Margin Call is set right before we went over the most recent financial cliff (in 2008) when some members of a Wall Street investment bank realize it will be over for them very, very soon. It’s not a thriller, or a morality tale. It’s not a docu-drama, or a satire. It’s a movie about an investment bank that realizes it will be over for them very, very soon. That’s it. Plus, good acting. One thing you should keep in mind when you watch a movie like Margin Call is that during the Great Depression (the real one, in the 1930s), the unemployment rate was twenty-five percent. Twenty-five percent! As much as we’d like to think it’s never been this bad, it’s been worse. As the CEO of an unnamed investment bank, Jeremy Irons says much the same thing while he eats a steak after ordering the firing of most of his employees and the screwing of most of his customers. Welcome to Wall Street!
Set in one 24-hour period after this investment bank (Lehman Brothers?) realizes, thanks to the work of one fired analyst (Stanley Tucci) and one whiz kid (Zachary Quinto), that they probably only have a few more days before their bad assets (subprime mortgages aren’t stated directly but strongly implied) bring them down. The executive management team -- Irons, Simon Baker, Demi Moore, Kevin Spacey, Paul Bettany, and one of the correspondents from The Daily Show [That'd be Aasif Mandvi - Ed.], try to figure out what to do. Of course, there isn’t a lot of tension in that fact. They’re going to try to shift the loss onto someone else. In the process, they are going to figure out ways that they can all still come out of this with an obscene amount of money.
The problem is that the movie is almost completely devoid of tension. Everyone caves in for the bucks, but it’s not like we don’t already know that many people is nice suits with nice cars don’t have much in the way of ethics. In their own way, both Spacey’s salesman and Tucci’s risk manager briefly put morals before dollars, but not for long, and since the suckers are unseen (and also big greedy banks) it’s not like we much care that they are being screwed. It’s also hard, although Quinto occasionally tries to explain to others exactly what’s up, to figure out exactly how this happened or what is happening to bring it all down. So mostly it’s people in offices having conversations about things you don’t fully understand.
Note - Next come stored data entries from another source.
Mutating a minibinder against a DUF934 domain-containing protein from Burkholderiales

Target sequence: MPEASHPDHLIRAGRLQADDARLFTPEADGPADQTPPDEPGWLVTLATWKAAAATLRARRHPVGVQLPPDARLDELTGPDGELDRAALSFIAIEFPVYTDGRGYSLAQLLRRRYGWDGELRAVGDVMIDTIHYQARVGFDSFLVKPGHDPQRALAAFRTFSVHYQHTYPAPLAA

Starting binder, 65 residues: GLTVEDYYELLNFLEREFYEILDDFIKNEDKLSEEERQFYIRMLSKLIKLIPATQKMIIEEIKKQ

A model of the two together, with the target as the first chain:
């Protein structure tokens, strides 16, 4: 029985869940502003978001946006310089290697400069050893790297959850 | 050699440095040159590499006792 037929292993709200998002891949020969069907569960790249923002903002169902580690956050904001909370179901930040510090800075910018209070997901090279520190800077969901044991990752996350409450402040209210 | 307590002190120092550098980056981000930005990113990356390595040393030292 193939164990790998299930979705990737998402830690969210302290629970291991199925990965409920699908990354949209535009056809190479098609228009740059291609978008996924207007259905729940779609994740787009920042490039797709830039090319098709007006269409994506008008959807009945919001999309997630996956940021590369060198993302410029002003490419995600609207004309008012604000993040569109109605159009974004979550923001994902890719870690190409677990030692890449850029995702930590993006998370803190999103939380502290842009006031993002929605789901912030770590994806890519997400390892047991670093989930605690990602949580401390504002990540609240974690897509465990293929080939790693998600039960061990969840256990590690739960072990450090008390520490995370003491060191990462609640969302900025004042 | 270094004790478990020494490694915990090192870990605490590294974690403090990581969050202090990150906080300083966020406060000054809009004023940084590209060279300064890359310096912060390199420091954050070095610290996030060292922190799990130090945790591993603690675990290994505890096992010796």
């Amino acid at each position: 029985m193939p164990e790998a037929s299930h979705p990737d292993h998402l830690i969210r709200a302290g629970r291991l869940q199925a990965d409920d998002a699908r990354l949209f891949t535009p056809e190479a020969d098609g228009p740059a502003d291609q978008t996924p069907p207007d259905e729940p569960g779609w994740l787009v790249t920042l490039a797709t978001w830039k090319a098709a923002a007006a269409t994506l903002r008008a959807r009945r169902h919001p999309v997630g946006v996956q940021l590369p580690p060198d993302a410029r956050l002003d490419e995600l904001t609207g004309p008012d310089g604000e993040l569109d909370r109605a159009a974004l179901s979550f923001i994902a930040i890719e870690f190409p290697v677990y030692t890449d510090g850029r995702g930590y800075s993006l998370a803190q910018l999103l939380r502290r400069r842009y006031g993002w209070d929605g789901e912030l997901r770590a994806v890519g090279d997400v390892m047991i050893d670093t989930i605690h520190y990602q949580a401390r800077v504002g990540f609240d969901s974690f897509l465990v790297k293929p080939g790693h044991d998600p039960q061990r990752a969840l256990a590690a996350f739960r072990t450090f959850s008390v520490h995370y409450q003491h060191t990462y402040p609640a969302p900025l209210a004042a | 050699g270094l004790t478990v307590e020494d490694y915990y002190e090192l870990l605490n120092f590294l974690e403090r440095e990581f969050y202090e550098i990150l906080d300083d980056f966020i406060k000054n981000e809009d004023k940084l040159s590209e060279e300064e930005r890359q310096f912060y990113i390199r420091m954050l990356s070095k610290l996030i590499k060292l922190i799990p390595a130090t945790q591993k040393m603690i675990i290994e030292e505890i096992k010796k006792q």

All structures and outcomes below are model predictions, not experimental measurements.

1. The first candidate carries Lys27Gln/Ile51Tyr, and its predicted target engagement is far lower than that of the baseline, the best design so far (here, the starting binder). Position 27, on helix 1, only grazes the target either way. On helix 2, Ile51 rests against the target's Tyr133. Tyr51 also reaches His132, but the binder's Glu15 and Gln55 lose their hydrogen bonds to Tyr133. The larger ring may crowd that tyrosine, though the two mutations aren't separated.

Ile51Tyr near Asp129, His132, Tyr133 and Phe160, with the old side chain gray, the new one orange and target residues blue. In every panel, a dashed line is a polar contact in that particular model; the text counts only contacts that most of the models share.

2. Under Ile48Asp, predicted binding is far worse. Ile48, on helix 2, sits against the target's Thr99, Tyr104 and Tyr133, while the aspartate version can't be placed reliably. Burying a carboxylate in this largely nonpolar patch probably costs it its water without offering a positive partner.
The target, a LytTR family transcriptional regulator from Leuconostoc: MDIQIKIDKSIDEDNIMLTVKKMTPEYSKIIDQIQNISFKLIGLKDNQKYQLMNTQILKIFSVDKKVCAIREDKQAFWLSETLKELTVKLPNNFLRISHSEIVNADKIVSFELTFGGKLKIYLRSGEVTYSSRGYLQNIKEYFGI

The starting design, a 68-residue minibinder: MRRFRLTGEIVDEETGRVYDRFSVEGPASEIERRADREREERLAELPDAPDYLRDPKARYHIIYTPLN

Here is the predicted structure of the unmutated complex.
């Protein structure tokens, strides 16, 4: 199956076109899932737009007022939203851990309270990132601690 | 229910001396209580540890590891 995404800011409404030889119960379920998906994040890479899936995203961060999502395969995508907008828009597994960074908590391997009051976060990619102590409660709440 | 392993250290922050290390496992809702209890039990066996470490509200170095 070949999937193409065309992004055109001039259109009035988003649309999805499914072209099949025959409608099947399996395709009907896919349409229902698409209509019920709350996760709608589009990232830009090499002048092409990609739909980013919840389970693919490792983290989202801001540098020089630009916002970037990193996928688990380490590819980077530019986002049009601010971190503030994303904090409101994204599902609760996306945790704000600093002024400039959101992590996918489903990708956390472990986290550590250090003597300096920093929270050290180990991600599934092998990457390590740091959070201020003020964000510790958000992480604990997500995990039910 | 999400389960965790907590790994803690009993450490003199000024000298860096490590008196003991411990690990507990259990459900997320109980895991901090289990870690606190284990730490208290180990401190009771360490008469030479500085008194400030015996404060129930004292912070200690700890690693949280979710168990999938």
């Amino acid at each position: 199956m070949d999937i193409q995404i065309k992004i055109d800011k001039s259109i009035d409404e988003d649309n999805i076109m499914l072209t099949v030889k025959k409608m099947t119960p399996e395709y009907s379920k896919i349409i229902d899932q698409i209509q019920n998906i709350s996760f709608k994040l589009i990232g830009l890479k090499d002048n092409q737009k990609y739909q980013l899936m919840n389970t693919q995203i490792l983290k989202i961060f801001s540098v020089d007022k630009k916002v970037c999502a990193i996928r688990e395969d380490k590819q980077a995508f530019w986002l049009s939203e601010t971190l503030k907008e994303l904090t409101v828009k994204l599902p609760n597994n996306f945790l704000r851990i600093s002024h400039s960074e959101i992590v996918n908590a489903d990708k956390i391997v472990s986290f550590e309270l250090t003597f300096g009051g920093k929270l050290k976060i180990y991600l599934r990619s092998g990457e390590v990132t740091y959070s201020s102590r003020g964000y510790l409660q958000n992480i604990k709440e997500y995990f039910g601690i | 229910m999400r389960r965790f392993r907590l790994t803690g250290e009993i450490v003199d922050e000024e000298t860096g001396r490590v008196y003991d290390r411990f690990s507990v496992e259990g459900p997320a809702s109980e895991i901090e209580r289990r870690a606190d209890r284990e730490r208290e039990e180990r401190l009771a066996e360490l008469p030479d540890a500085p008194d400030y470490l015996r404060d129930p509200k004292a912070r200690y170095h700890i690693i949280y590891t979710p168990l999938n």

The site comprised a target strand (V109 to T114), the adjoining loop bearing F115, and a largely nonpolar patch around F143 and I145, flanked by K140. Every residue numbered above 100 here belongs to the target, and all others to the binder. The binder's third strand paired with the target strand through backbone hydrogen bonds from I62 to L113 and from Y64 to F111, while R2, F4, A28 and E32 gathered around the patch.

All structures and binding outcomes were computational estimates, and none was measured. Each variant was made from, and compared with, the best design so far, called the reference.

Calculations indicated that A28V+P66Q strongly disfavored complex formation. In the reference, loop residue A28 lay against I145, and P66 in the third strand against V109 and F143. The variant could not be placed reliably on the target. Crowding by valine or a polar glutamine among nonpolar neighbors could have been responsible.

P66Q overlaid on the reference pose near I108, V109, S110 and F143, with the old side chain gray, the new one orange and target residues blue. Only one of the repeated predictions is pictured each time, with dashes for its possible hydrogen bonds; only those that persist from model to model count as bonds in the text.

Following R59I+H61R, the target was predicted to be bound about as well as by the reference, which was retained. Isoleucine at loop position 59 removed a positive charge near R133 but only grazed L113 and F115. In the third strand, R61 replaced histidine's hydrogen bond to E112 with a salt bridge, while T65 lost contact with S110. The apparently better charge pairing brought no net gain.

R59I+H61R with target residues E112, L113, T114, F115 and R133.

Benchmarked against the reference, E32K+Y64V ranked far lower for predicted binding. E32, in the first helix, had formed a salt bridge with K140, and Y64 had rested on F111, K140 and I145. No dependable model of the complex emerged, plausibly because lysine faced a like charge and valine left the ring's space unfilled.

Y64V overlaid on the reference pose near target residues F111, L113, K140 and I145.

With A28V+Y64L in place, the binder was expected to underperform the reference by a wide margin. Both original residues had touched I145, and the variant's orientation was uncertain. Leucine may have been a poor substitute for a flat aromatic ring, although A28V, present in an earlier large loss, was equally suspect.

So why watch this thing? That’s actually a good question. Look at the cast list and you realize the acting is going to be fantastic, and it is. Plus, first-time writer/director J.C. Chandor should be commended for not tossing in a ridiculous hero situation or a moralizing speech. It would ring false and this movie mostly has the ring of truth, but with no hero, no tension, no goal, it’s a movie that exists mostly to watch some good actors in some scenes that don’t always make sense.
Margin Call made almost no money in the theater despite positive reviews and a great cast. After watching it, I can understand why. It’s hard to determine who the audience is or what they would get out of it. I grudgingly recommend it based on the acting and the conviction of its principles to go for realism over false heroism (although there is a dead dog, so shame on director Chandor for that). Despite its quick death at the box office (although it’s actually still playing at a theater near my house), Margin Call gets a few extras on DVD to make it worth watching for anyone interested in good acting, the financial crisis, or how Zachary Quinto looks without hero powers or Spock ears.
Writer/director J.C. Chandor and producer Neal Dodson (Quinto was another producer but isn’t a big player in the extras) provide an informative commentary. There are the usual “so in so is such a great actor” comments, but there is also a lot of specific information about the locations, problems, and some of the background actors. It’s just good inside information that tells you more about making a relatively high-powered (actor wise) movie on a small budget. Worth a listen.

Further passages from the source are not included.